« Ces six CD documentent fort opportunément une œuvre abondante » par Jazz Magazine

La disparition le 24 octobre dernier de Fats Domino a suscité une couverture médiatique réservée aux artistes qui ont marqué leur époque. Nombreux sont ceux qui ont salué un pionnier du rock and roll, voire un de ses rois ! Formules à l’emporte-pièce et qui ne disent pas grand-chose de sa musique mais beaucoup de son aura. Car s’il a bien été porté par la vague du rock and roll à partir de 1955, il faisait partie du paysage musical américain depuis déjà longtemps.

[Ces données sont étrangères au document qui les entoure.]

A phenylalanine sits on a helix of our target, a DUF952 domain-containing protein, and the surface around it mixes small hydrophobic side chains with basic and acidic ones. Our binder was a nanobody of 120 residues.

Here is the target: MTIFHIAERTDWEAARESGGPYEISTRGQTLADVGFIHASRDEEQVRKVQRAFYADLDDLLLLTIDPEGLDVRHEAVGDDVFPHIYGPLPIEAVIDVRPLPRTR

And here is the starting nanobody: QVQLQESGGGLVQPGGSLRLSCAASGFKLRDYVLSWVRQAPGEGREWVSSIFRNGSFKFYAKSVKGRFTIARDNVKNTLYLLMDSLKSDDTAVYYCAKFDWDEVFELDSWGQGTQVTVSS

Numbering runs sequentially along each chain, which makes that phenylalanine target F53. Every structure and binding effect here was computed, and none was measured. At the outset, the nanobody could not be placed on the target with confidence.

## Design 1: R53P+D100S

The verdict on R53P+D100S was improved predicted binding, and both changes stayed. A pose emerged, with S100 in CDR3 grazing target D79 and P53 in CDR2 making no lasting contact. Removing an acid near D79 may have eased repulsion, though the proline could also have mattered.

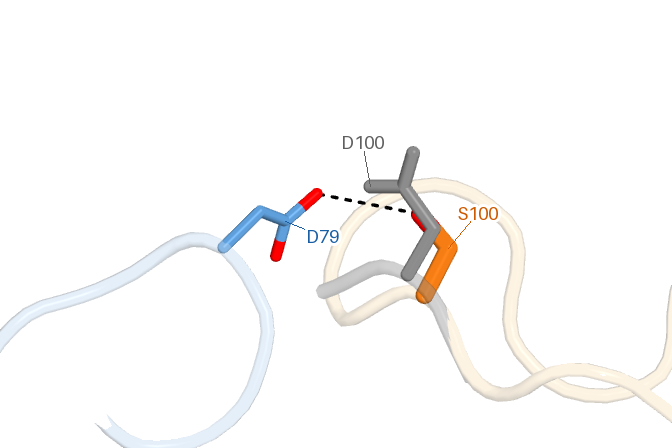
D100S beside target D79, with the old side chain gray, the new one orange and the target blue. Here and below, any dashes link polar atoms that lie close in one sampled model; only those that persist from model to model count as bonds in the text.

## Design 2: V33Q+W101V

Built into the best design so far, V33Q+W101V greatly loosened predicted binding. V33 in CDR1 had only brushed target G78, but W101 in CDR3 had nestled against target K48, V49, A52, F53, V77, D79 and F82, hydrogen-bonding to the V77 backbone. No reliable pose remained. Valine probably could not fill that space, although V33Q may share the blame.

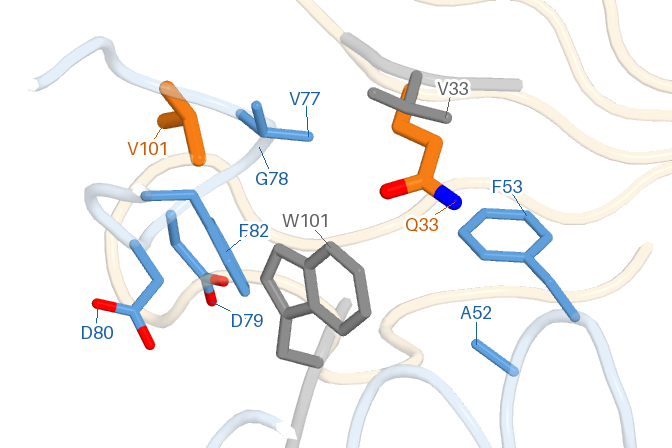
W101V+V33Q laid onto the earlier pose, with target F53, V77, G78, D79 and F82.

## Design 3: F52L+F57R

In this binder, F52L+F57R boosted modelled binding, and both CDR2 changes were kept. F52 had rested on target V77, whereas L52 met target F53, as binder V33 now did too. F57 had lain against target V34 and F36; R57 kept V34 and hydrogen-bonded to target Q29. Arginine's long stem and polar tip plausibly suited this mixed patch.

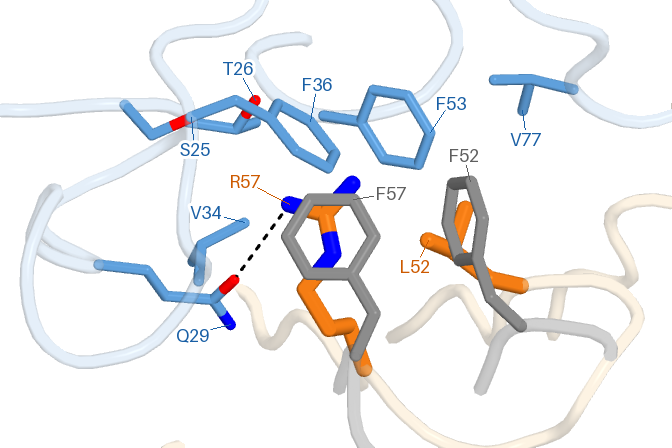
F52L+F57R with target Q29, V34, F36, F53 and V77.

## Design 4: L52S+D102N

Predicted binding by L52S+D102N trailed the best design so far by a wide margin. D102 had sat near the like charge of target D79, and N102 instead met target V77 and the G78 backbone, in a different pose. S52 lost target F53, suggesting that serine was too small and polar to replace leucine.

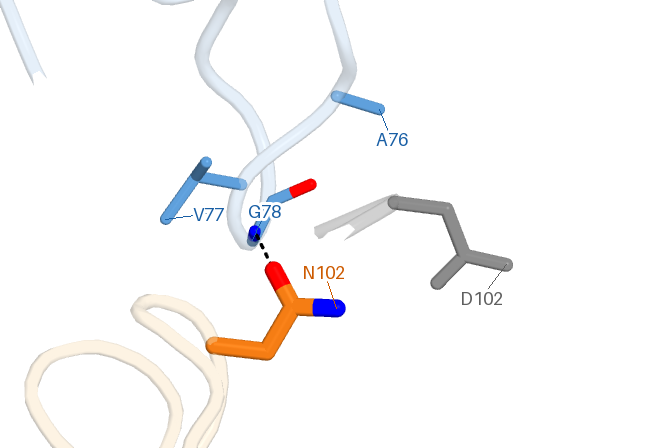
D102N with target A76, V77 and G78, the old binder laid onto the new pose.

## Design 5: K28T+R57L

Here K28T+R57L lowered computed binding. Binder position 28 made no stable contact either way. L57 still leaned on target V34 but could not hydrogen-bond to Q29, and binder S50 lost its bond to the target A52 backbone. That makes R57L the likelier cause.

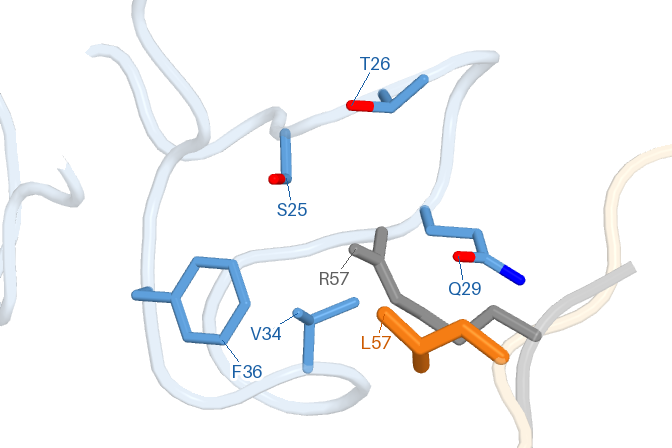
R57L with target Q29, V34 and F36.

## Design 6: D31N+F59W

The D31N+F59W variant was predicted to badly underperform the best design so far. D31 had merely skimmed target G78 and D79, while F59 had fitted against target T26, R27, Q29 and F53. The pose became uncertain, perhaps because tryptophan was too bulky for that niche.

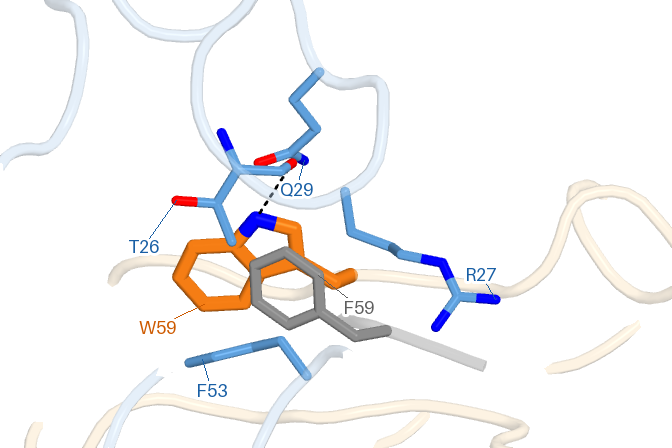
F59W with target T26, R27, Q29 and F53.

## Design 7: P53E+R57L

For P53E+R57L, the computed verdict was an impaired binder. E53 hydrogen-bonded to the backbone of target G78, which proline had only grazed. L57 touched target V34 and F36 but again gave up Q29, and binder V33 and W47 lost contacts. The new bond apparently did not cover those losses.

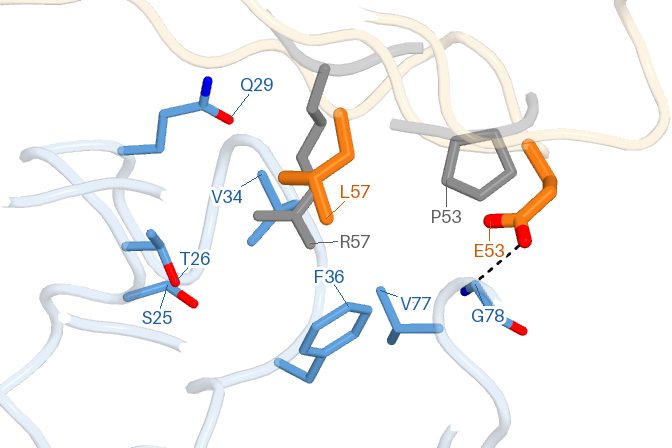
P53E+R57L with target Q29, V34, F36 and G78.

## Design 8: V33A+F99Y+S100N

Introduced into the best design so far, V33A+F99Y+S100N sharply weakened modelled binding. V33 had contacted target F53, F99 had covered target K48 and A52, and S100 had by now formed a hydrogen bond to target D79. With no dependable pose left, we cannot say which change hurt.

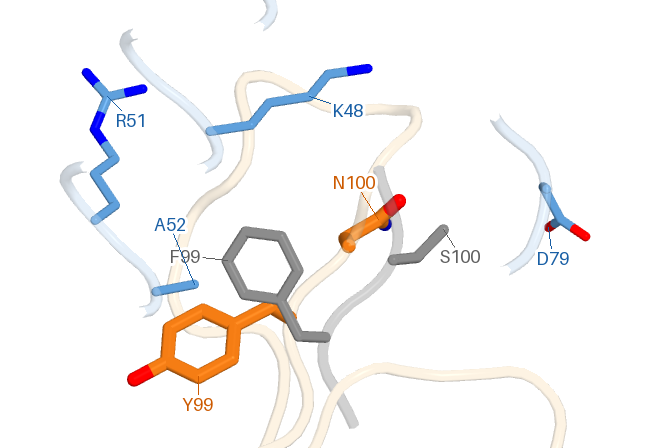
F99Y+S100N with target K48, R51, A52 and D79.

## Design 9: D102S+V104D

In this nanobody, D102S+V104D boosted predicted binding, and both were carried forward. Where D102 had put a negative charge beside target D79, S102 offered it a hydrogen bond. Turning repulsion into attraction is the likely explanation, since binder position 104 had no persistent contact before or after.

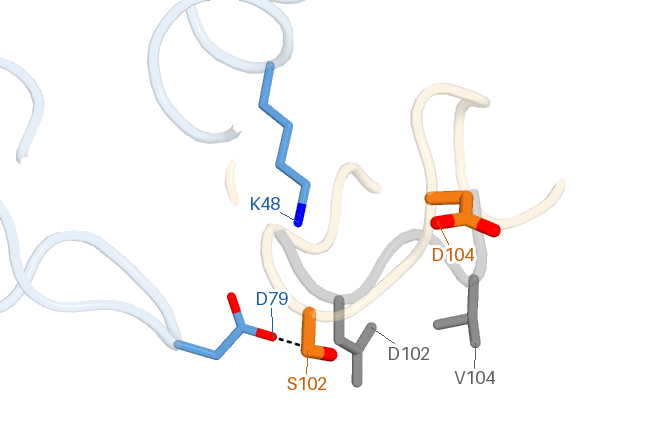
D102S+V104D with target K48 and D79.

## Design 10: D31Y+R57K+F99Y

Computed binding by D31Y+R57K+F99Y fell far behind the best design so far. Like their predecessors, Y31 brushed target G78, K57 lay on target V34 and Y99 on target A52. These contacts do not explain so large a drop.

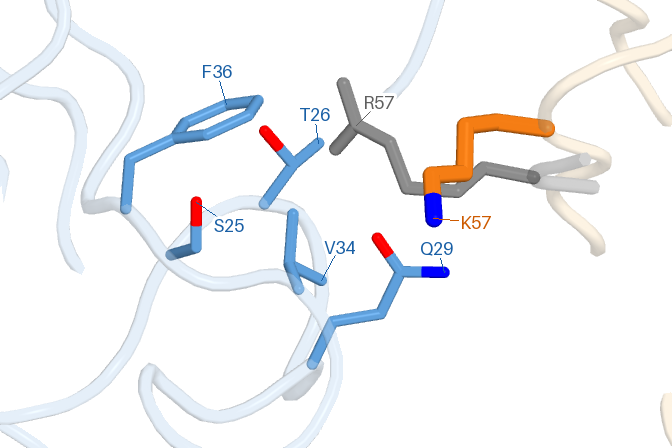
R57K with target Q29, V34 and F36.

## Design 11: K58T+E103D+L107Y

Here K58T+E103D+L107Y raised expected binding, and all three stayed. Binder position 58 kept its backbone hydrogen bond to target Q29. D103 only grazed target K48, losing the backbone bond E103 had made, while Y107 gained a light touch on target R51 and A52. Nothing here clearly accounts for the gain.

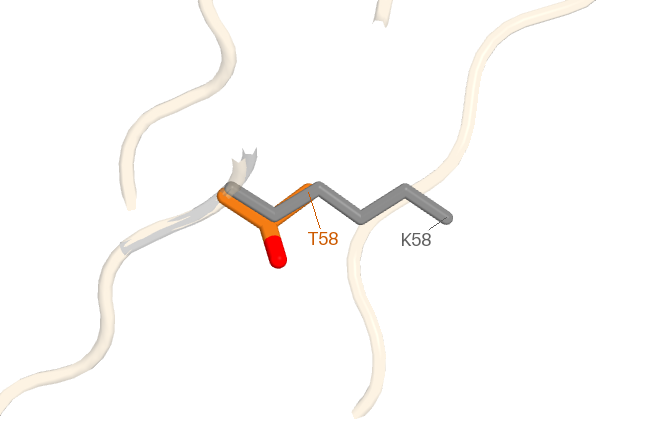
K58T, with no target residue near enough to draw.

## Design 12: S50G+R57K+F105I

Le robuste pianiste de boogie-woogie des clubs de La Nouvelle-Orléans est repéré dès la fin des années 1940 par le producteur, trompettiste et chef d’orchestre Dave Bartholomew. Ensemble, ils vont élaborer cette forme de rhythm and blues indissociable de The Big Easy, le surnom de leur ville qui colle si bien à leur musique. Les succès s’enchaînent : “ the Fat Man, Going Home, Ain’t that A Shame, Blueberry hill, Blue Monday…” Fait remarquable, beaucoup de ses titres se classent  aussi bien dans les charts R&B que dans les classements Pop. Dans l’Amérique ségréguée des années 1950, Fats Domino fédère. Le public afro-américain lui est acquis, mais il séduit aussi les teenagers blancs et rassure leurs parents qui préfèrent ce brave gars débonnaire à des excités aux mœurs suspectes comme Little Richard ou Jerry Lee Lewis ! Fats Domino est aussi apprécié de ce côté de l’Atlantique, et singulièrement en France où il réconcilie amateurs de rock et de jazz. Dès 1962, il est l’affiche du festival d’Antibes et quelques mois plus tard, c’est au Palais des sports de Paris qui l’accueille. Quand les succès s’espacent, ses concerts ne désemplissent pas. Deux moments sont particulièrement prisés, celui où il fait traverser la scène à son piano, à coups de bassin, et le « When The Saints » final, prétexte à une parade typiquement New Orleans. Pure coïncidence, le coffret « Fats Domino – The Indispensable 1949 – 1962 » [CHOC] (Frémeaux & Associés / Socadisc) a paru onze jours avant l’annonce de sa mort. Les cent vingt titres répartis sur ces six CD documentent fort opportunément et parfaitement une œuvre abondante, exubérante et populaire, précieux témoignage de ce gumbo néo-orléanais que Fats Domino a régénéré en son temps et qui ne finit pas de nous étonner.